== Task details ==
The result should be a full, exact repeat of the entries, free of pictures.

== Exercise inputs ==
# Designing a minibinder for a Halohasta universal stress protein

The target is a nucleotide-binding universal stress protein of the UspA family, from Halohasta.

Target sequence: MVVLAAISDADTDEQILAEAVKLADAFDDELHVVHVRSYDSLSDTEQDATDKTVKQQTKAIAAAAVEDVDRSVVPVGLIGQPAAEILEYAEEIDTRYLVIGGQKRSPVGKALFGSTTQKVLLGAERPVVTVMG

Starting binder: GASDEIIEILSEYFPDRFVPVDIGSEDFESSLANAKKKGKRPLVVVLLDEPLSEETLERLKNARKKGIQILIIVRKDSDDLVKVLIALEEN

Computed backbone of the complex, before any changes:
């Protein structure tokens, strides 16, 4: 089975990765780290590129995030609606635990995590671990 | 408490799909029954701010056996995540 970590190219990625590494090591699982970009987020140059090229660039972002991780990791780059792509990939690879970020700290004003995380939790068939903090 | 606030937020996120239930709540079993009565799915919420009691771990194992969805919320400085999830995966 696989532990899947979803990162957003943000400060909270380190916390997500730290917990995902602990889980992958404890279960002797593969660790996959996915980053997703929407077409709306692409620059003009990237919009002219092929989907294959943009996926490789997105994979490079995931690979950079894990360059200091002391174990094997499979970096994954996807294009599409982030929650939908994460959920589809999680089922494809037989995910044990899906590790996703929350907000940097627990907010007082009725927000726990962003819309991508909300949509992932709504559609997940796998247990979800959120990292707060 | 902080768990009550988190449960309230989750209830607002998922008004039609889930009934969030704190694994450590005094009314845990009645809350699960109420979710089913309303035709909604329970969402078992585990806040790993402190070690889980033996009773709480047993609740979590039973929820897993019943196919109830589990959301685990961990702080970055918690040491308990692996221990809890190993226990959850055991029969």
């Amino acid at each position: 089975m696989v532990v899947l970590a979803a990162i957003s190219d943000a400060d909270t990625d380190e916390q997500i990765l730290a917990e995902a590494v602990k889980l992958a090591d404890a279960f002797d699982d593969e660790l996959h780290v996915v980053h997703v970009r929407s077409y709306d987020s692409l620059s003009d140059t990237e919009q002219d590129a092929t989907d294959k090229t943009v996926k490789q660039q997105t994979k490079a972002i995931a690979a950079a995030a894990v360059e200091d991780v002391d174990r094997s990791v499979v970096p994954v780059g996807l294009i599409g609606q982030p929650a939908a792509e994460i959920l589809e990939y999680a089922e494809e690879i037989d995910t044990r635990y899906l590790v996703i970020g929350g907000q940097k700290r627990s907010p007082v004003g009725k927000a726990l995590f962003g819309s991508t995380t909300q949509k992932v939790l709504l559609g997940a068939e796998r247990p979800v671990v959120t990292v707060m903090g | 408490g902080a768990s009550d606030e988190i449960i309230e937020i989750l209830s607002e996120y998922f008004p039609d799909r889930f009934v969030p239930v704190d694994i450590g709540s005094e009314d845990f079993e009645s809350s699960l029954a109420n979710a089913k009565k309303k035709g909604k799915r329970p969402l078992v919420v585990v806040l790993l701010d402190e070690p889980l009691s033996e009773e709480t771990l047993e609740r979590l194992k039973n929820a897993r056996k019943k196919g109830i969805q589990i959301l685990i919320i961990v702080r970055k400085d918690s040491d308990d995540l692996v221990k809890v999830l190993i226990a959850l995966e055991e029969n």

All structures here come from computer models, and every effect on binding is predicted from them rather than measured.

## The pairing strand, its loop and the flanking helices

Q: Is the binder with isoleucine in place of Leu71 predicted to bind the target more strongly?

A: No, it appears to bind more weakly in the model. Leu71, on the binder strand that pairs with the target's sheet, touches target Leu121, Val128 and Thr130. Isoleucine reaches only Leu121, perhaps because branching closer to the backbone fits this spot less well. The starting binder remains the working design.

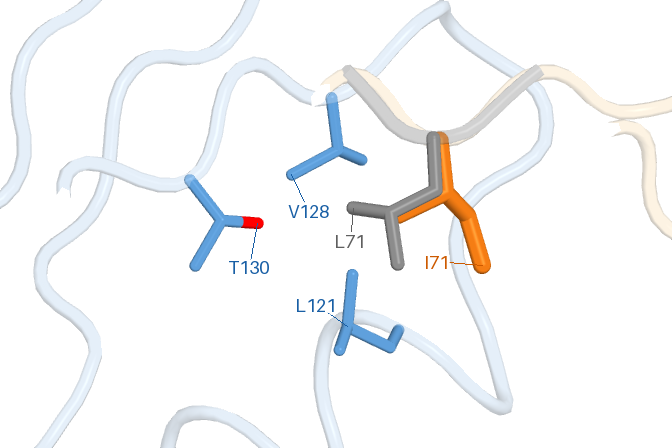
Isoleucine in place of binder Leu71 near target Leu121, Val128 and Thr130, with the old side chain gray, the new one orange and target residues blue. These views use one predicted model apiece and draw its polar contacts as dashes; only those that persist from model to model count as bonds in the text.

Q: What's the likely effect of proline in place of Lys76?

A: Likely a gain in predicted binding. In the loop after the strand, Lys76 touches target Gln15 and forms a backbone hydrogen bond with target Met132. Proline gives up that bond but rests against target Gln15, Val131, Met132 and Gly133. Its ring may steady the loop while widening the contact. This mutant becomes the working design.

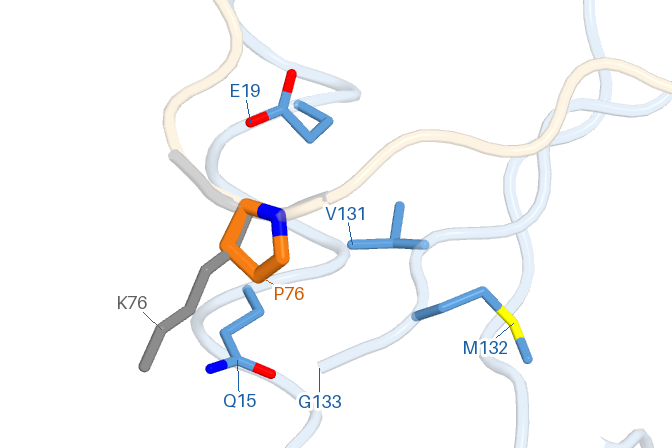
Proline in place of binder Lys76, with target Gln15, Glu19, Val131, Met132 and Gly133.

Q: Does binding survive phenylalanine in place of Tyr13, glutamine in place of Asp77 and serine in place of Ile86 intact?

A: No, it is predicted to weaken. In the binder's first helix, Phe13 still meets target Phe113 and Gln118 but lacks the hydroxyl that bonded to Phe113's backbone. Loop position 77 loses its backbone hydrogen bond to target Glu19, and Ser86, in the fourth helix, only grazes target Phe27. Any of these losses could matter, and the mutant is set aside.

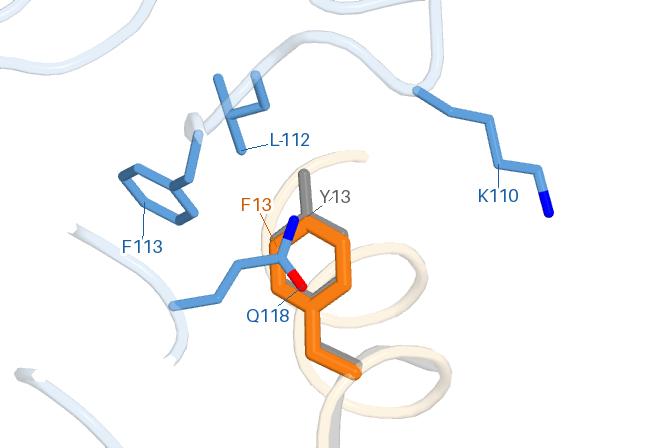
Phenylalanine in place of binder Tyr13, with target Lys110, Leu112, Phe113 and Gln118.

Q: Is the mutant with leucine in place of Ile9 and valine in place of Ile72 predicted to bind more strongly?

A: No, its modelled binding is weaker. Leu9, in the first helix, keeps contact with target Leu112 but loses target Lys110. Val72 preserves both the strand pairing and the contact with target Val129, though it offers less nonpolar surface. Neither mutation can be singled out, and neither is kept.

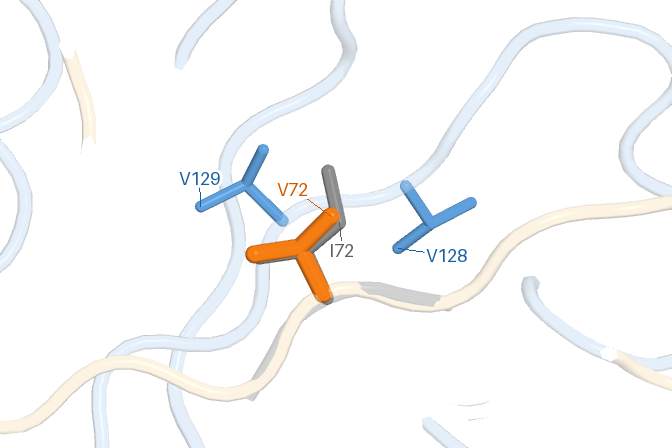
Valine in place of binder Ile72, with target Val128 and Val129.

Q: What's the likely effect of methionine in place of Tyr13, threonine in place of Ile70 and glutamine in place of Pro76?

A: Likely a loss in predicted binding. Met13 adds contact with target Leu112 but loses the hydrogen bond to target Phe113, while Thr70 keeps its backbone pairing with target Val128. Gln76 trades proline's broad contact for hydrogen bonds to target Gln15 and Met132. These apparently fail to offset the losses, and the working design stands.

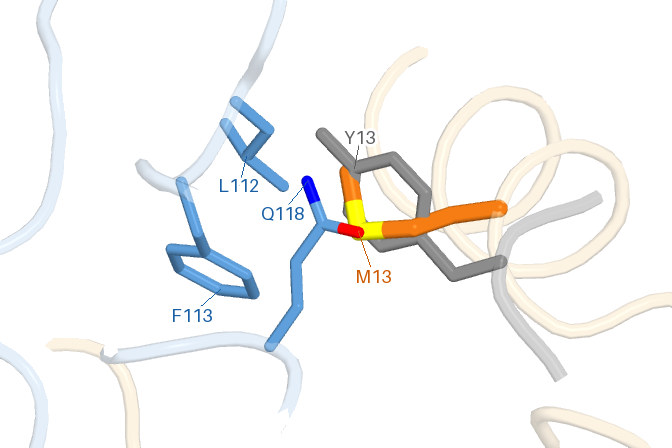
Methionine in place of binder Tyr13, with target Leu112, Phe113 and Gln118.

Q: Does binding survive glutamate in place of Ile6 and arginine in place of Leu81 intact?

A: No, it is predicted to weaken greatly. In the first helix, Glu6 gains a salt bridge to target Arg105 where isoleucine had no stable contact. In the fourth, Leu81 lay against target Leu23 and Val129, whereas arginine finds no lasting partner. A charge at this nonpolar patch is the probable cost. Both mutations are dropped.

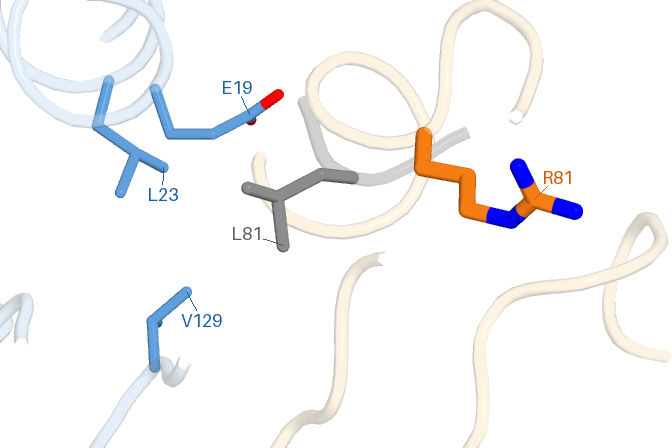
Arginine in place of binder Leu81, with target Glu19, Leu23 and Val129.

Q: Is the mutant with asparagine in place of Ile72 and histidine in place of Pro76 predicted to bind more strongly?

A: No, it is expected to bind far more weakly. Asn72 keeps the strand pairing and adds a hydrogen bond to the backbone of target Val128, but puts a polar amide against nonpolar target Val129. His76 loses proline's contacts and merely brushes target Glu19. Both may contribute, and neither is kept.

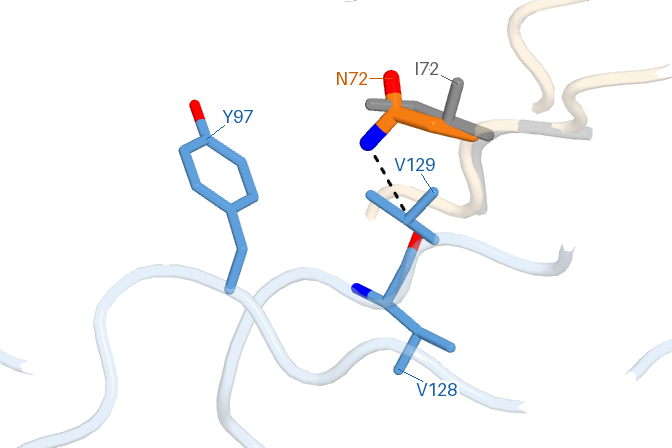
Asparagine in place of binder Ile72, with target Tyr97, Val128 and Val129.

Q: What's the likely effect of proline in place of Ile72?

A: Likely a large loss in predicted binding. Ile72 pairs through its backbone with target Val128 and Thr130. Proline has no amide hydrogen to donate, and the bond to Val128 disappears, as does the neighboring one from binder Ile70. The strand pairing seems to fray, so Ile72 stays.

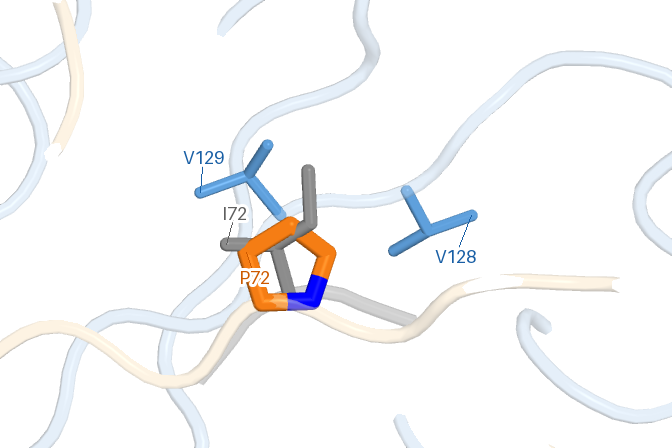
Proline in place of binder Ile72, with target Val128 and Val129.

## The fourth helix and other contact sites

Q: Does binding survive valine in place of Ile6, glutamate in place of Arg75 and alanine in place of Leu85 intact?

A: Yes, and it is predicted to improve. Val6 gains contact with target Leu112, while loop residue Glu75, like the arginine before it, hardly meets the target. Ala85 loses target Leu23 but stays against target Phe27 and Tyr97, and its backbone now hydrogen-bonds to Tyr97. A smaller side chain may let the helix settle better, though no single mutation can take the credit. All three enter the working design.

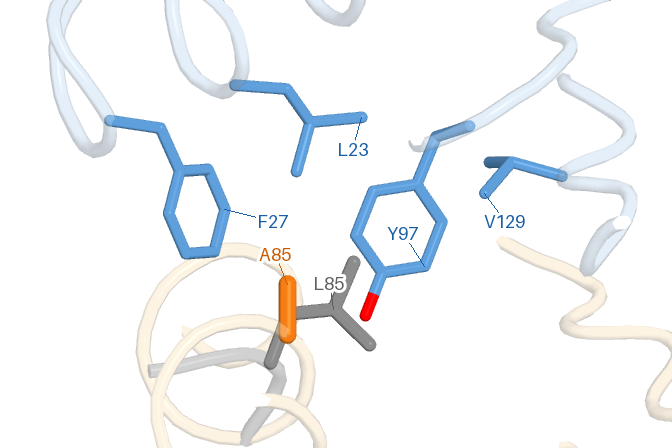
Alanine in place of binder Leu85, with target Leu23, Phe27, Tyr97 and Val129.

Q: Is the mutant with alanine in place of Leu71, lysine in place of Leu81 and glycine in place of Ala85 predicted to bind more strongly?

== Output of the exercise ==
# Designing a minibinder for a Halohasta universal stress protein

The target is a nucleotide-binding universal stress protein of the UspA family, from Halohasta.

Target sequence: MVVLAAISDADTDEQILAEAVKLADAFDDELHVVHVRSYDSLSDTEQDATDKTVKQQTKAIAAAAVEDVDRSVVPVGLIGQPAAEILEYAEEIDTRYLVIGGQKRSPVGKALFGSTTQKVLLGAERPVVTVMG

Starting binder: GASDEIIEILSEYFPDRFVPVDIGSEDFESSLANAKKKGKRPLVVVLLDEPLSEETLERLKNARKKGIQILIIVRKDSDDLVKVLIALEEN

Computed backbone of the complex, before any changes:
């Protein structure tokens, strides 16, 4: 089975990765780290590129995030609606635990995590671990 | 408490799909029954701010056996995540 970590190219990625590494090591699982970009987020140059090229660039972002991780990791780059792509990939690879970020700290004003995380939790068939903090 | 606030937020996120239930709540079993009565799915919420009691771990194992969805919320400085999830995966 696989532990899947979803990162957003943000400060909270380190916390997500730290917990995902602990889980992958404890279960002797593969660790996959996915980053997703929407077409709306692409620059003009990237919009002219092929989907294959943009996926490789997105994979490079995931690979950079894990360059200091002391174990094997499979970096994954996807294009599409982030929650939908994460959920589809999680089922494809037989995910044990899906590790996703929350907000940097627990907010007082009725927000726990962003819309991508909300949509992932709504559609997940796998247990979800959120990292707060 | 902080768990009550988190449960309230989750209830607002998922008004039609889930009934969030704190694994450590005094009314845990009645809350699960109420979710089913309303035709909604329970969402078992585990806040790993402190070690889980033996009773709480047993609740979590039973929820897993019943196919109830589990959301685990961990702080970055918690040491308990692996221990809890190993226990959850055991029969």
């Amino acid at each position: 089975m696989v532990v899947l970590a979803a990162i957003s190219d943000a400060d909270t990625d380190e916390q997500i990765l730290a917990e995902a590494v602990k889980l992958a090591d404890a279960f002797d699982d593969e660790l996959h780290v996915v980053h997703v970009r929407s077409y709306d987020s692409l620059s003009d140059t990237e919009q002219d590129a092929t989907d294959k090229t943009v996926k490789q660039q997105t994979k490079a972002i995931a690979a950079a995030a894990v360059e200091d991780v002391d174990r094997s990791v499979v970096p994954v780059g996807l294009i599409g609606q982030p929650a939908a792509e994460i959920l589809e990939y999680a089922e494809e690879i037989d995910t044990r635990y899906l590790v996703i970020g929350g907000q940097k700290r627990s907010p007082v004003g009725k927000a726990l995590f962003g819309s991508t995380t909300q949509k992932v939790l709504l559609g997940a068939e796998r247990p979800v671990v959120t990292v707060m903090g | 408490g902080a768990s009550d606030e988190i449960i309230e937020i989750l209830s607002e996120y998922f008004p039609d799909r889930f009934v969030p239930v704190d694994i450590g709540s005094e009314d845990f079993e009645s809350s699960l029954a109420n979710a089913k009565k309303k035709g909604k799915r329970p969402l078992v919420v585990v806040l790993l701010d402190e070690p889980l009691s033996e009773e709480t771990l047993e609740r979590l194992k039973n929820a897993r056996k019943k196919g109830i969805q589990i959301l685990i919320i961990v702080r970055k400085d918690s040491d308990d995540l692996v221990k809890v999830l190993i226990a959850l995966e055991e029969n």

All structures here come from computer models, and every effect on binding is predicted from them rather than measured.

## The pairing strand, its loop and the flanking helices

Q: Is the binder with isoleucine in place of Leu71 predicted to bind the target more strongly?

A: No, it appears to bind more weakly in the model. Leu71, on the binder strand that pairs with the target's sheet, touches target Leu121, Val128 and Thr130. Isoleucine reaches only Leu121, perhaps because branching closer to the backbone fits this spot less well. The starting binder remains the working design.

Isoleucine in place of binder Leu71 near target Leu121, Val128 and Thr130, with the old side chain gray, the new one orange and target residues blue. These views use one predicted model apiece and draw its polar contacts as dashes; only those that persist from model to model count as bonds in the text.

Q: What's the likely effect of proline in place of Lys76?

A: Likely a gain in predicted binding. In the loop after the strand, Lys76 touches target Gln15 and forms a backbone hydrogen bond with target Met132. Proline gives up that bond but rests against target Gln15, Val131, Met132 and Gly133. Its ring may steady the loop while widening the contact. This mutant becomes the working design.

Proline in place of binder Lys76, with target Gln15, Glu19, Val131, Met132 and Gly133.

Q: Does binding survive phenylalanine in place of Tyr13, glutamine in place of Asp77 and serine in place of Ile86 intact?

A: No, it is predicted to weaken. In the binder's first helix, Phe13 still meets target Phe113 and Gln118 but lacks the hydroxyl that bonded to Phe113's backbone. Loop position 77 loses its backbone hydrogen bond to target Glu19, and Ser86, in the fourth helix, only grazes target Phe27. Any of these losses could matter, and the mutant is set aside.

Phenylalanine in place of binder Tyr13, with target Lys110, Leu112, Phe113 and Gln118.

Q: Is the mutant with leucine in place of Ile9 and valine in place of Ile72 predicted to bind more strongly?

A: No, its modelled binding is weaker. Leu9, in the first helix, keeps contact with target Leu112 but loses target Lys110. Val72 preserves both the strand pairing and the contact with target Val129, though it offers less nonpolar surface. Neither mutation can be singled out, and neither is kept.

Valine in place of binder Ile72, with target Val128 and Val129.

Q: What's the likely effect of methionine in place of Tyr13, threonine in place of Ile70 and glutamine in place of Pro76?

A: Likely a loss in predicted binding. Met13 adds contact with target Leu112 but loses the hydrogen bond to target Phe113, while Thr70 keeps its backbone pairing with target Val128. Gln76 trades proline's broad contact for hydrogen bonds to target Gln15 and Met132. These apparently fail to offset the losses, and the working design stands.

Methionine in place of binder Tyr13, with target Leu112, Phe113 and Gln118.

Q: Does binding survive glutamate in place of Ile6 and arginine in place of Leu81 intact?

A: No, it is predicted to weaken greatly. In the first helix, Glu6 gains a salt bridge to target Arg105 where isoleucine had no stable contact. In the fourth, Leu81 lay against target Leu23 and Val129, whereas arginine finds no lasting partner. A charge at this nonpolar patch is the probable cost. Both mutations are dropped.

Arginine in place of binder Leu81, with target Glu19, Leu23 and Val129.

Q: Is the mutant with asparagine in place of Ile72 and histidine in place of Pro76 predicted to bind more strongly?

A: No, it is expected to bind far more weakly. Asn72 keeps the strand pairing and adds a hydrogen bond to the backbone of target Val128, but puts a polar amide against nonpolar target Val129. His76 loses proline's contacts and merely brushes target Glu19. Both may contribute, and neither is kept.

Asparagine in place of binder Ile72, with target Tyr97, Val128 and Val129.

Q: What's the likely effect of proline in place of Ile72?

A: Likely a large loss in predicted binding. Ile72 pairs through its backbone with target Val128 and Thr130. Proline has no amide hydrogen to donate, and the bond to Val128 disappears, as does the neighboring one from binder Ile70. The strand pairing seems to fray, so Ile72 stays.

Proline in place of binder Ile72, with target Val128 and Val129.

## The fourth helix and other contact sites

Q: Does binding survive valine in place of Ile6, glutamate in place of Arg75 and alanine in place of Leu85 intact?

A: Yes, and it is predicted to improve. Val6 gains contact with target Leu112, while loop residue Glu75, like the arginine before it, hardly meets the target. Ala85 loses target Leu23 but stays against target Phe27 and Tyr97, and its backbone now hydrogen-bonds to Tyr97. A smaller side chain may let the helix settle better, though no single mutation can take the credit. All three enter the working design.

Alanine in place of binder Leu85, with target Leu23, Phe27, Tyr97 and Val129.

Q: Is the mutant with alanine in place of Leu71, lysine in place of Leu81 and glycine in place of Ala85 predicted to bind more strongly?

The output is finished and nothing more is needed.